- EXERCISE MATERIALS -

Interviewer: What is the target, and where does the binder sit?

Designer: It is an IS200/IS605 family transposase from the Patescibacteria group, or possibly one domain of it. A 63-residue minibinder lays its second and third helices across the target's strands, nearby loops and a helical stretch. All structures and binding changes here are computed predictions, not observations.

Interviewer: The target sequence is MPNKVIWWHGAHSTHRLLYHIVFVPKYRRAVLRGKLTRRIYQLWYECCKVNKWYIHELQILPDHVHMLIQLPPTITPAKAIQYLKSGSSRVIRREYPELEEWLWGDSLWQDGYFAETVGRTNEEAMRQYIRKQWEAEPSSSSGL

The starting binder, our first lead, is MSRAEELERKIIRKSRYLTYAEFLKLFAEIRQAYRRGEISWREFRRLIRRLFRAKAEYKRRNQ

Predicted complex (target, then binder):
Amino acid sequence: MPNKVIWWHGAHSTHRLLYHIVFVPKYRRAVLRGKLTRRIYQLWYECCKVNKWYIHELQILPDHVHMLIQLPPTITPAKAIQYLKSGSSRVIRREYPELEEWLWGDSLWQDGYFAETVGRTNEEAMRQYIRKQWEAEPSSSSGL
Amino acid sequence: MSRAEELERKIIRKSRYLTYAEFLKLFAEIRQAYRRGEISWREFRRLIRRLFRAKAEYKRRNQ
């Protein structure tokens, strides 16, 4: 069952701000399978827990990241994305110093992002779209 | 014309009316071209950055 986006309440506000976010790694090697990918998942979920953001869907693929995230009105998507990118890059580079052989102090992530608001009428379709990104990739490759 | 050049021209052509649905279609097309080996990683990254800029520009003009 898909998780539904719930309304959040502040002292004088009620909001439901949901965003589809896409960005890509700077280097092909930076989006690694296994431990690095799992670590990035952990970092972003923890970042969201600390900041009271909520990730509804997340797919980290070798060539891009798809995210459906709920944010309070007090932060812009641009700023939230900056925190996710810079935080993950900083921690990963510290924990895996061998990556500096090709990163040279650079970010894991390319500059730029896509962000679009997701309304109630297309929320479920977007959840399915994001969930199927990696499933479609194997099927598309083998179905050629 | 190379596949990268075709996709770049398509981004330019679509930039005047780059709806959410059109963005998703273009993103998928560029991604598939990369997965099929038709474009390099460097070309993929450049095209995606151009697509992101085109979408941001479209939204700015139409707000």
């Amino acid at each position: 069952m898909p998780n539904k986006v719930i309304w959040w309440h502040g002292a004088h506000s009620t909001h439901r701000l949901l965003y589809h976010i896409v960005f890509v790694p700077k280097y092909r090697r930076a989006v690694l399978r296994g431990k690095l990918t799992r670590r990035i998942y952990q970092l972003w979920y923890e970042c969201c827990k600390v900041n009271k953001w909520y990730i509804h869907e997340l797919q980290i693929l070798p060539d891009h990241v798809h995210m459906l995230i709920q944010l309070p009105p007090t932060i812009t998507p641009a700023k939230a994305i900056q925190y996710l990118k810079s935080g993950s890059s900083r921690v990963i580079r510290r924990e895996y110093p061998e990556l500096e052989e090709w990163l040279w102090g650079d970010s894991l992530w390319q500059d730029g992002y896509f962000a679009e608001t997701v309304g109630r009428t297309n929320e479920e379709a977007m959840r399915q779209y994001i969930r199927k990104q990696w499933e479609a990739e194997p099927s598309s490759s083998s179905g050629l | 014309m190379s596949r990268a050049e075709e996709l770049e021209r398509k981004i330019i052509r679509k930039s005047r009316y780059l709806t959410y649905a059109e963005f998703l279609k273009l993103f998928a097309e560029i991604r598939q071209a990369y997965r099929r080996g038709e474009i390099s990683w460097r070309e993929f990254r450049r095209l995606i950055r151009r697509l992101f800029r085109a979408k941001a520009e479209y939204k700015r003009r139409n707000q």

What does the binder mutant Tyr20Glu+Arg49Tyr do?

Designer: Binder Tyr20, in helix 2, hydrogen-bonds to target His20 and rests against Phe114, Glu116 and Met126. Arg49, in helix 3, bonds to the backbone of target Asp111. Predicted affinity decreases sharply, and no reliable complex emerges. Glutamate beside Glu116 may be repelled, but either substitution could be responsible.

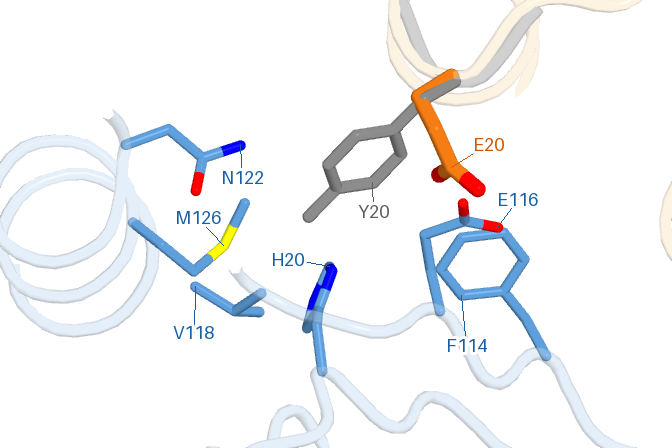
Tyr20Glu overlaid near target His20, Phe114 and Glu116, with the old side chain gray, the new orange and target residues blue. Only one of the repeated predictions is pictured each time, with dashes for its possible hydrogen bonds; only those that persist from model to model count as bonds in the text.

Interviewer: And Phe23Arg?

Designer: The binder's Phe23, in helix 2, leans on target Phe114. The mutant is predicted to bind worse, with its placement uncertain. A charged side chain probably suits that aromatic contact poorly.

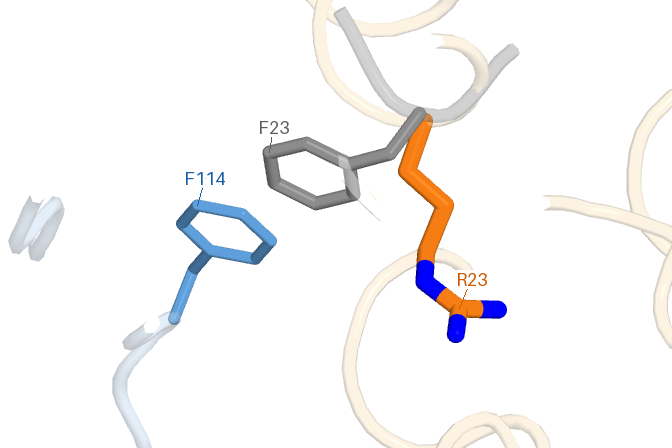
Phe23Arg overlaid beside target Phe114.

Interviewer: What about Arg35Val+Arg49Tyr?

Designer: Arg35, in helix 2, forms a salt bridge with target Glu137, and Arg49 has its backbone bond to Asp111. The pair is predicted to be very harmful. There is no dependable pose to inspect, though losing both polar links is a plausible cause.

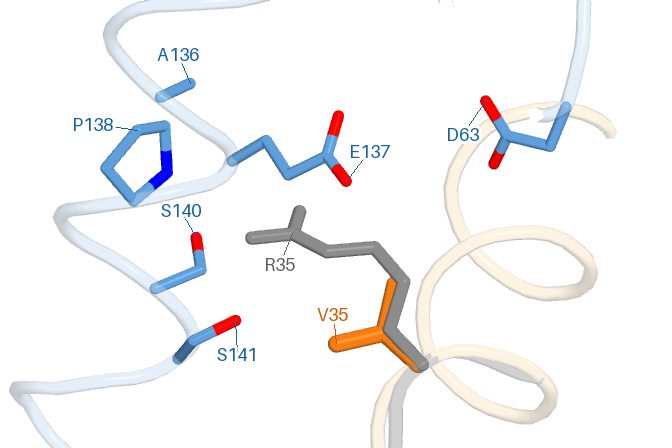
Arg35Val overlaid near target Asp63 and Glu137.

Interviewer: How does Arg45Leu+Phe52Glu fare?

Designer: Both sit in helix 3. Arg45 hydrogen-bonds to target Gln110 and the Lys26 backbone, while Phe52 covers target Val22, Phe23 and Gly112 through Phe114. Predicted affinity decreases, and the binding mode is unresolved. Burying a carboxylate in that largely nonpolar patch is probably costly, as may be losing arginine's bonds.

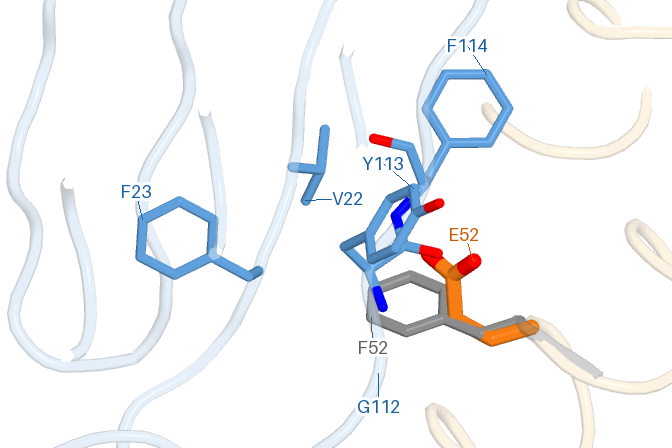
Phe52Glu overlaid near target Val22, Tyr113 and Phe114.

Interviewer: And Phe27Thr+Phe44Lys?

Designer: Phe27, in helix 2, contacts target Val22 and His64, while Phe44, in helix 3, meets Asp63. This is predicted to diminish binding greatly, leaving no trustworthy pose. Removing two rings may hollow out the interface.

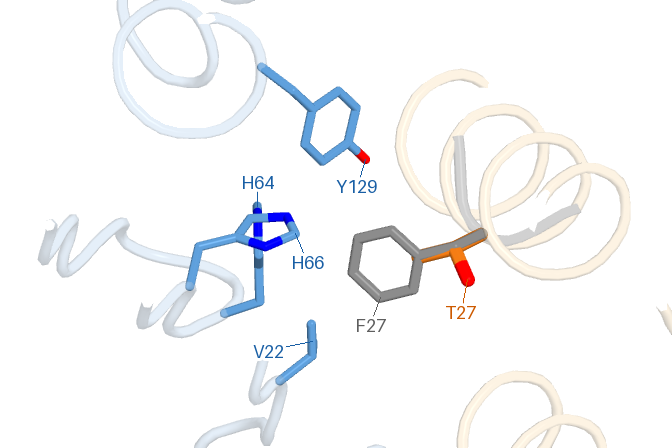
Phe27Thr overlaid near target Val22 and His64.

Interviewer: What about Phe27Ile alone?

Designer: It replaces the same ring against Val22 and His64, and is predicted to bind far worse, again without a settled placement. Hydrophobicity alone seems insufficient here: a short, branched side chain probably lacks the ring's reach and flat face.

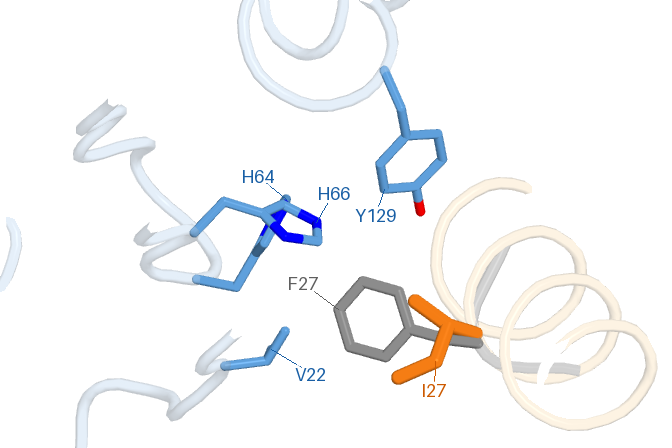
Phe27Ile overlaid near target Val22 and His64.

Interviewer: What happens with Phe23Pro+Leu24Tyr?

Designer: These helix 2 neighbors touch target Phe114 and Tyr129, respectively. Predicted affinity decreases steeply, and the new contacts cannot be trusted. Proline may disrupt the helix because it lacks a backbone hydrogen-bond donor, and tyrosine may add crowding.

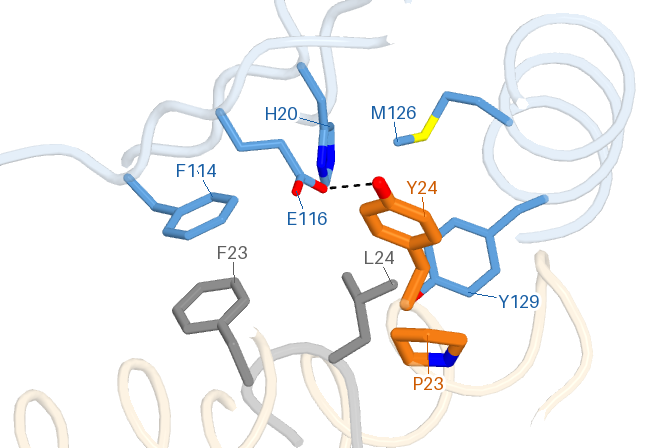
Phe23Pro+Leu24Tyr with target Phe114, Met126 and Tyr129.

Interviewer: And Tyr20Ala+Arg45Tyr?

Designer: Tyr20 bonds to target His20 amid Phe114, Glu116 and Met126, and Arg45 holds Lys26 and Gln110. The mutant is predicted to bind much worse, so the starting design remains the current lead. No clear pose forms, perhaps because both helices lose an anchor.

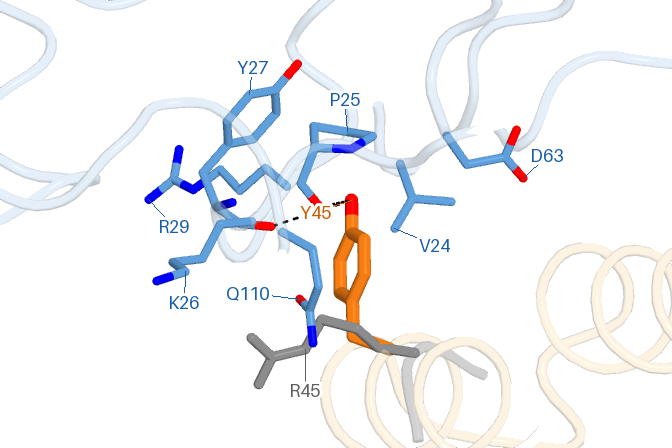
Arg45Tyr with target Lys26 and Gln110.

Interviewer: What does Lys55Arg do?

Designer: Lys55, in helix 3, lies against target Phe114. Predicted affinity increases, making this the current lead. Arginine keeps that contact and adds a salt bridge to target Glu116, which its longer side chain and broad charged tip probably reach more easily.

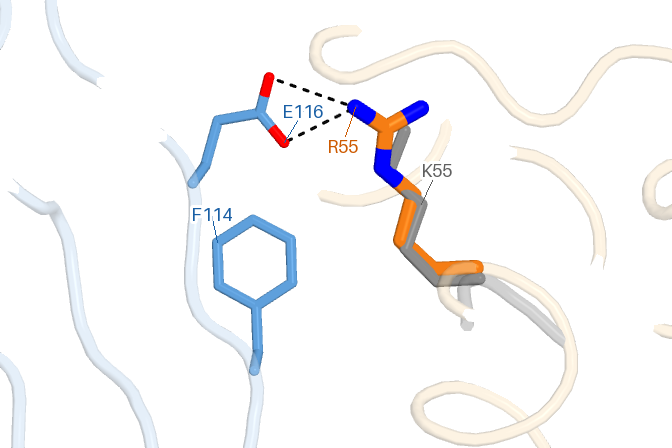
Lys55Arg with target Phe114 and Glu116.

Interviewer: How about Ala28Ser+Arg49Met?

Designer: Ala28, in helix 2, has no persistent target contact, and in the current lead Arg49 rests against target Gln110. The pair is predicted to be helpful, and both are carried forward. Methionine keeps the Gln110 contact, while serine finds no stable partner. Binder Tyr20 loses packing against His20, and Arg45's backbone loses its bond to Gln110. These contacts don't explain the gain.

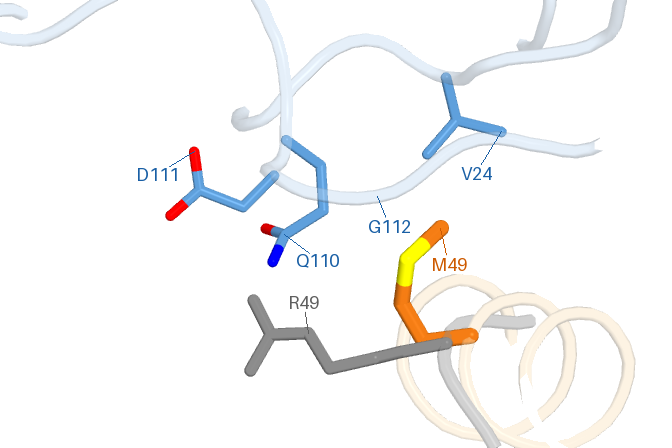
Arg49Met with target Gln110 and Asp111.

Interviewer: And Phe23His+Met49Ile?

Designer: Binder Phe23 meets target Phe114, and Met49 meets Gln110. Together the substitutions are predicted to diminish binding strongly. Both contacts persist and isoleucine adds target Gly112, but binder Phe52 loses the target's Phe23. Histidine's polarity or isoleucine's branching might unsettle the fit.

- WORK REQUEST -
Quote the full listing above word for word; exclude every picture from the copy.

- WRITTEN ANSWER -
Interviewer: What is the target, and where does the binder sit?

Designer: It is an IS200/IS605 family transposase from the Patescibacteria group, or possibly one domain of it. A 63-residue minibinder lays its second and third helices across the target's strands, nearby loops and a helical stretch. All structures and binding changes here are computed predictions, not observations.

Interviewer: The target sequence is MPNKVIWWHGAHSTHRLLYHIVFVPKYRRAVLRGKLTRRIYQLWYECCKVNKWYIHELQILPDHVHMLIQLPPTITPAKAIQYLKSGSSRVIRREYPELEEWLWGDSLWQDGYFAETVGRTNEEAMRQYIRKQWEAEPSSSSGL

The starting binder, our first lead, is MSRAEELERKIIRKSRYLTYAEFLKLFAEIRQAYRRGEISWREFRRLIRRLFRAKAEYKRRNQ

Predicted complex (target, then binder):
Amino acid sequence: MPNKVIWWHGAHSTHRLLYHIVFVPKYRRAVLRGKLTRRIYQLWYECCKVNKWYIHELQILPDHVHMLIQLPPTITPAKAIQYLKSGSSRVIRREYPELEEWLWGDSLWQDGYFAETVGRTNEEAMRQYIRKQWEAEPSSSSGL
Amino acid sequence: MSRAEELERKIIRKSRYLTYAEFLKLFAEIRQAYRRGEISWREFRRLIRRLFRAKAEYKRRNQ
């Protein structure tokens, strides 16, 4: 069952701000399978827990990241994305110093992002779209 | 014309009316071209950055 986006309440506000976010790694090697990918998942979920953001869907693929995230009105998507990118890059580079052989102090992530608001009428379709990104990739490759 | 050049021209052509649905279609097309080996990683990254800029520009003009 898909998780539904719930309304959040502040002292004088009620909001439901949901965003589809896409960005890509700077280097092909930076989006690694296994431990690095799992670590990035952990970092972003923890970042969201600390900041009271909520990730509804997340797919980290070798060539891009798809995210459906709920944010309070007090932060812009641009700023939230900056925190996710810079935080993950900083921690990963510290924990895996061998990556500096090709990163040279650079970010894991390319500059730029896509962000679009997701309304109630297309929320479920977007959840399915994001969930199927990696499933479609194997099927598309083998179905050629 | 190379596949990268075709996709770049398509981004330019679509930039005047780059709806959410059109963005998703273009993103998928560029991604598939990369997965099929038709474009390099460097070309993929450049095209995606151009697509992101085109979408941001479209939204700015139409707000």
């Amino acid at each position: 069952m898909p998780n539904k986006v719930i309304w959040w309440h502040g002292a004088h506000s009620t909001h439901r701000l949901l965003y589809h976010i896409v960005f890509v790694p700077k280097y092909r090697r930076a989006v690694l399978r296994g431990k690095l990918t799992r670590r990035i998942y952990q970092l972003w979920y923890e970042c969201c827990k600390v900041n009271k953001w909520y990730i509804h869907e997340l797919q980290i693929l070798p060539d891009h990241v798809h995210m459906l995230i709920q944010l309070p009105p007090t932060i812009t998507p641009a700023k939230a994305i900056q925190y996710l990118k810079s935080g993950s890059s900083r921690v990963i580079r510290r924990e895996y110093p061998e990556l500096e052989e090709w990163l040279w102090g650079d970010s894991l992530w390319q500059d730029g992002y896509f962000a679009e608001t997701v309304g109630r009428t297309n929320e479920e379709a977007m959840r399915q779209y994001i969930r199927k990104q990696w499933e479609a990739e194997p099927s598309s490759s083998s179905g050629l | 014309m190379s596949r990268a050049e075709e996709l770049e021209r398509k981004i330019i052509r679509k930039s005047r009316y780059l709806t959410y649905a059109e963005f998703l279609k273009l993103f998928a097309e560029i991604r598939q071209a990369y997965r099929r080996g038709e474009i390099s990683w460097r070309e993929f990254r450049r095209l995606i950055r151009r697509l992101f800029r085109a979408k941001a520009e479209y939204k700015r003009r139409n707000q």

What does the binder mutant Tyr20Glu+Arg49Tyr do?

Designer: Binder Tyr20, in helix 2, hydrogen-bonds to target His20 and rests against Phe114, Glu116 and Met126. Arg49, in helix 3, bonds to the backbone of target Asp111. Predicted affinity decreases sharply, and no reliable complex emerges. Glutamate beside Glu116 may be repelled, but either substitution could be responsible.

Tyr20Glu overlaid near target His20, Phe114 and Glu116, with the old side chain gray, the new orange and target residues blue. Only one of the repeated predictions is pictured each time, with dashes for its possible hydrogen bonds; only those that persist from model to model count as bonds in the text.

Interviewer: And Phe23Arg?

Designer: The binder's Phe23, in helix 2, leans on target Phe114. The mutant is predicted to bind worse, with its placement uncertain. A charged side chain probably suits that aromatic contact poorly.

Phe23Arg overlaid beside target Phe114.

Interviewer: What about Arg35Val+Arg49Tyr?

Designer: Arg35, in helix 2, forms a salt bridge with target Glu137, and Arg49 has its backbone bond to Asp111. The pair is predicted to be very harmful. There is no dependable pose to inspect, though losing both polar links is a plausible cause.

Arg35Val overlaid near target Asp63 and Glu137.

Interviewer: How does Arg45Leu+Phe52Glu fare?

Designer: Both sit in helix 3. Arg45 hydrogen-bonds to target Gln110 and the Lys26 backbone, while Phe52 covers target Val22, Phe23 and Gly112 through Phe114. Predicted affinity decreases, and the binding mode is unresolved. Burying a carboxylate in that largely nonpolar patch is probably costly, as may be losing arginine's bonds.

Phe52Glu overlaid near target Val22, Tyr113 and Phe114.

Interviewer: And Phe27Thr+Phe44Lys?

Designer: Phe27, in helix 2, contacts target Val22 and His64, while Phe44, in helix 3, meets Asp63. This is predicted to diminish binding greatly, leaving no trustworthy pose. Removing two rings may hollow out the interface.

Phe27Thr overlaid near target Val22 and His64.

Interviewer: What about Phe27Ile alone?

Designer: It replaces the same ring against Val22 and His64, and is predicted to bind far worse, again without a settled placement. Hydrophobicity alone seems insufficient here: a short, branched side chain probably lacks the ring's reach and flat face.

Phe27Ile overlaid near target Val22 and His64.

Interviewer: What happens with Phe23Pro+Leu24Tyr?

Designer: These helix 2 neighbors touch target Phe114 and Tyr129, respectively. Predicted affinity decreases steeply, and the new contacts cannot be trusted. Proline may disrupt the helix because it lacks a backbone hydrogen-bond donor, and tyrosine may add crowding.

Phe23Pro+Leu24Tyr with target Phe114, Met126 and Tyr129.

Interviewer: And Tyr20Ala+Arg45Tyr?

Designer: Tyr20 bonds to target His20 amid Phe114, Glu116 and Met126, and Arg45 holds Lys26 and Gln110. The mutant is predicted to bind much worse, so the starting design remains the current lead. No clear pose forms, perhaps because both helices lose an anchor.

Arg45Tyr with target Lys26 and Gln110.

Interviewer: What does Lys55Arg do?

Designer: Lys55, in helix 3, lies against target Phe114. Predicted affinity increases, making this the current lead. Arginine keeps that contact and adds a salt bridge to target Glu116, which its longer side chain and broad charged tip probably reach more easily.

Lys55Arg with target Phe114 and Glu116.

Interviewer: How about Ala28Ser+Arg49Met?

Designer: Ala28, in helix 2, has no persistent target contact, and in the current lead Arg49 rests against target Gln110. The pair is predicted to be helpful, and both are carried forward. Methionine keeps the Gln110 contact, while serine finds no stable partner. Binder Tyr20 loses packing against His20, and Arg45's backbone loses its bond to Gln110. These contacts don't explain the gain.

Arg49Met with target Gln110 and Asp111.

Interviewer: And Phe23His+Met49Ile?

Designer: Binder Phe23 meets target Phe114, and Met49 meets Gln110. Together the substitutions are predicted to diminish binding strongly. Both contacts persist and isoleucine adds target Gly112, but binder Phe52 loses the target's Phe23. Histidine's polarity or isoleucine's branching might unsettle the fit.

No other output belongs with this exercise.